Stash is a multiplayer online game in a persistent world (MMORPG). Players may group up with friends to adventure through the world, plunder dungeons, defeat bosses, or just be social, or may battle other groups of adventurers in team based PvP. Stash is designed to promote co-op play or competition. A player can also play Stash as an individual character whenever they prefer, which the developers refer to as "playing alone, together" since a player still can interact with other players while playing as a lone character, such as conducting trade, casting beneficial spells upon one another, or engaging in socialization.

==Combat==
At the beginning of an encounter, each combatant makes an initiative roll modified by initiative effects from stats, gear, buffs, abilities, and other modifiers. Ties are broken by luck stat. Portraits are displayed along the top of the screen showing the current order of initiative. If there is not enough room for all the combatants, < > arrows are added to scroll through combatants. Players have a brief amount of time to confer before the battle begins. The default time for this is 60 seconds but the party leader can end this by clicking [BATTLE] at any time before the timer expires.

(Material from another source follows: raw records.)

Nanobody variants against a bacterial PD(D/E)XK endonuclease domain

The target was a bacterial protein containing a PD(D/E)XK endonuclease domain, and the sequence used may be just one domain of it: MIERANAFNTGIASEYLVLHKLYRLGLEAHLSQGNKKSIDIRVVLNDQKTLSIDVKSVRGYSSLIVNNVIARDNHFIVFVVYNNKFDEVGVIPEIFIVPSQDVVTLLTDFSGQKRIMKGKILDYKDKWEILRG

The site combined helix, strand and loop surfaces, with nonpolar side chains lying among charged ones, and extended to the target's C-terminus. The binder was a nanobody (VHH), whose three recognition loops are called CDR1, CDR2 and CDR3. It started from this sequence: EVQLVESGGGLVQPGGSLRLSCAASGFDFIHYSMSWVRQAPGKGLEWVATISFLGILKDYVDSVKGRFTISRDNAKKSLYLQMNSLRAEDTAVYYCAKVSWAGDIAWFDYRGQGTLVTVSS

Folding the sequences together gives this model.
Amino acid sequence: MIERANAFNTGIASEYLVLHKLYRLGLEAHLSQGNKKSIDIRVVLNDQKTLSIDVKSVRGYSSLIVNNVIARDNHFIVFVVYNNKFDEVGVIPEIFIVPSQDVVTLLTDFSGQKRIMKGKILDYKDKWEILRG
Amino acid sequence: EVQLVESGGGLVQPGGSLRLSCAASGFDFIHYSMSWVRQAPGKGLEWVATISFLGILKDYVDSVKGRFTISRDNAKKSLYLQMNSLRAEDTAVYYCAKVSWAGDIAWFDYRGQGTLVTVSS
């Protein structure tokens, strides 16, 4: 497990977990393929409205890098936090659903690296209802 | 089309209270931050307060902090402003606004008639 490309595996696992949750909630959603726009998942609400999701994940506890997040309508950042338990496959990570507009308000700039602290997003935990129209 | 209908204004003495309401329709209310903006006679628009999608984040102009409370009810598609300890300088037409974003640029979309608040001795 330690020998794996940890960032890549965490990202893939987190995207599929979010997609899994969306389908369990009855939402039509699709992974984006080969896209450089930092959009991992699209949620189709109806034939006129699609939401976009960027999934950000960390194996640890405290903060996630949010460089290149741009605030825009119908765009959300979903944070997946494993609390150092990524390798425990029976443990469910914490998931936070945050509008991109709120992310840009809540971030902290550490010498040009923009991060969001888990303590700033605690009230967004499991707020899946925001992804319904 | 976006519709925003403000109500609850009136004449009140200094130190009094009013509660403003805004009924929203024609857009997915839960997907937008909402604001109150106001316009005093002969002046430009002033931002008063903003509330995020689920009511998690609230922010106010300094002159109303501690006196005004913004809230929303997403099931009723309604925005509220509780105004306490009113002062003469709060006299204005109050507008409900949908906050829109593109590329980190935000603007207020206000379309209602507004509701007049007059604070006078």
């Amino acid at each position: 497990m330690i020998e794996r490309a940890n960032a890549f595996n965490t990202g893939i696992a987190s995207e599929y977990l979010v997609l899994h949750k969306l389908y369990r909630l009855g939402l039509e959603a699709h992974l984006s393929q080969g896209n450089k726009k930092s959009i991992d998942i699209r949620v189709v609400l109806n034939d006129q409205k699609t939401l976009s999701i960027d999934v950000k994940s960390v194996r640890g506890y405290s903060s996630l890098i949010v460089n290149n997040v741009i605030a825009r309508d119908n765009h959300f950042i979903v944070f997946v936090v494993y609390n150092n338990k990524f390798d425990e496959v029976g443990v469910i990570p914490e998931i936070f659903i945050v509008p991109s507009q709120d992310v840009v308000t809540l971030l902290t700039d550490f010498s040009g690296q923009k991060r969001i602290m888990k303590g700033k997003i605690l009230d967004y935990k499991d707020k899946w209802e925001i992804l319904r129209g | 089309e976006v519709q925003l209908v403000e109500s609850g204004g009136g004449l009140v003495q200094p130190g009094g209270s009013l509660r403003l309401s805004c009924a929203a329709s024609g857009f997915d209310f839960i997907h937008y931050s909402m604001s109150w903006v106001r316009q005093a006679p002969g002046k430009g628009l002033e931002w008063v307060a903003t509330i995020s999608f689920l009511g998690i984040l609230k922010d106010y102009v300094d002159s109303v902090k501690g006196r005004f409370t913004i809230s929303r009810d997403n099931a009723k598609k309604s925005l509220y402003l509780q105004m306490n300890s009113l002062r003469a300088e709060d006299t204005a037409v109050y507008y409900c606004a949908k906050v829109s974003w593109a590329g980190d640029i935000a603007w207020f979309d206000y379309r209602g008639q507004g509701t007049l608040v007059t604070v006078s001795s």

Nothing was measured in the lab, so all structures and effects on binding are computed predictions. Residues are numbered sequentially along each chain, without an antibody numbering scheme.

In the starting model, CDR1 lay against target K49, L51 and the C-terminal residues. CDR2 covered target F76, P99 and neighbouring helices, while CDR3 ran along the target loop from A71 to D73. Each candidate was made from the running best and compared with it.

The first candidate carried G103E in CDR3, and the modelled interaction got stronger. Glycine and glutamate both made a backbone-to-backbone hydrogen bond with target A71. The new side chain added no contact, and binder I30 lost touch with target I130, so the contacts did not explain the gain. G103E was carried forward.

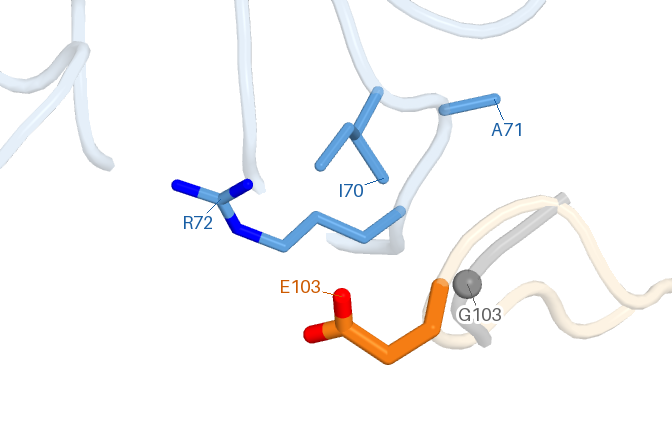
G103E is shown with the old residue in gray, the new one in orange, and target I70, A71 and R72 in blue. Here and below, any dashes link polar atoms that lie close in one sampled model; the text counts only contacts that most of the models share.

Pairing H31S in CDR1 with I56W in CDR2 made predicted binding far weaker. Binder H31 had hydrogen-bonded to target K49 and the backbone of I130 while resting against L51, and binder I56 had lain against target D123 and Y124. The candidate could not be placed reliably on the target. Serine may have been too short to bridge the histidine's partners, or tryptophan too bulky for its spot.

A round of combat is defined by the time it takes for every combatant to have their turn. If they are CC’d they may not actually get to do anything on their turn. Players have 30 seconds to make their decision each round. Group leaders may have the ability to change that. Options available to a character when their turn begins are:
- MOVE - Move a number of squares up to the character's maximum movement range.
- ACT - Use an ability, attack something, etc.
- BRACE - Brace oneself for an aggressor. Delays ACT until an enemy mob enters an adjacent square. The bracer's action then happens immediately.
- DELAY - Before moving, acting, or bracing, one can DELAY and push their character to the end of the queue. This is permanent for the encounter. A player may only delay once per round.
- SKIP - Skip a turn.

If a player chooses to MOVE first, they can move up to their maximum movement distance and click STOP when they are done moving. Then the ACT, BRACE, and SKIP options become available. If a player chooses to ACT first, they can still move afterward. If a player chooses to BRACE, that ends your turn (until/unless the BRACE is triggered).

Once a player chooses to ACT, BRACE is no longer available even if MOVE is still available. If a character has a "secondary movement" stat, they also gain another move-like option after using their first MOVE. This is generally linked to a special ability use. If a character has secondary movement, their player has a wider variety of tactical options, such as move-act, move-act-secondary move, act-move-secondary move, etc.

Every character has a "reactions" stat. By default this is 1. Modifications to this will be relatively rare and special. If an enemy moves from a non-adjacent square to a square adjacent to a player's character, and the character has at least 1 "reactions" available, the character immediately interrupts the enemy's movement and can perform one ACT. This is inspired by Dungeons & Dragons' "attack of opportunity" although less complicated. A character's "reactions" stat is reset every round.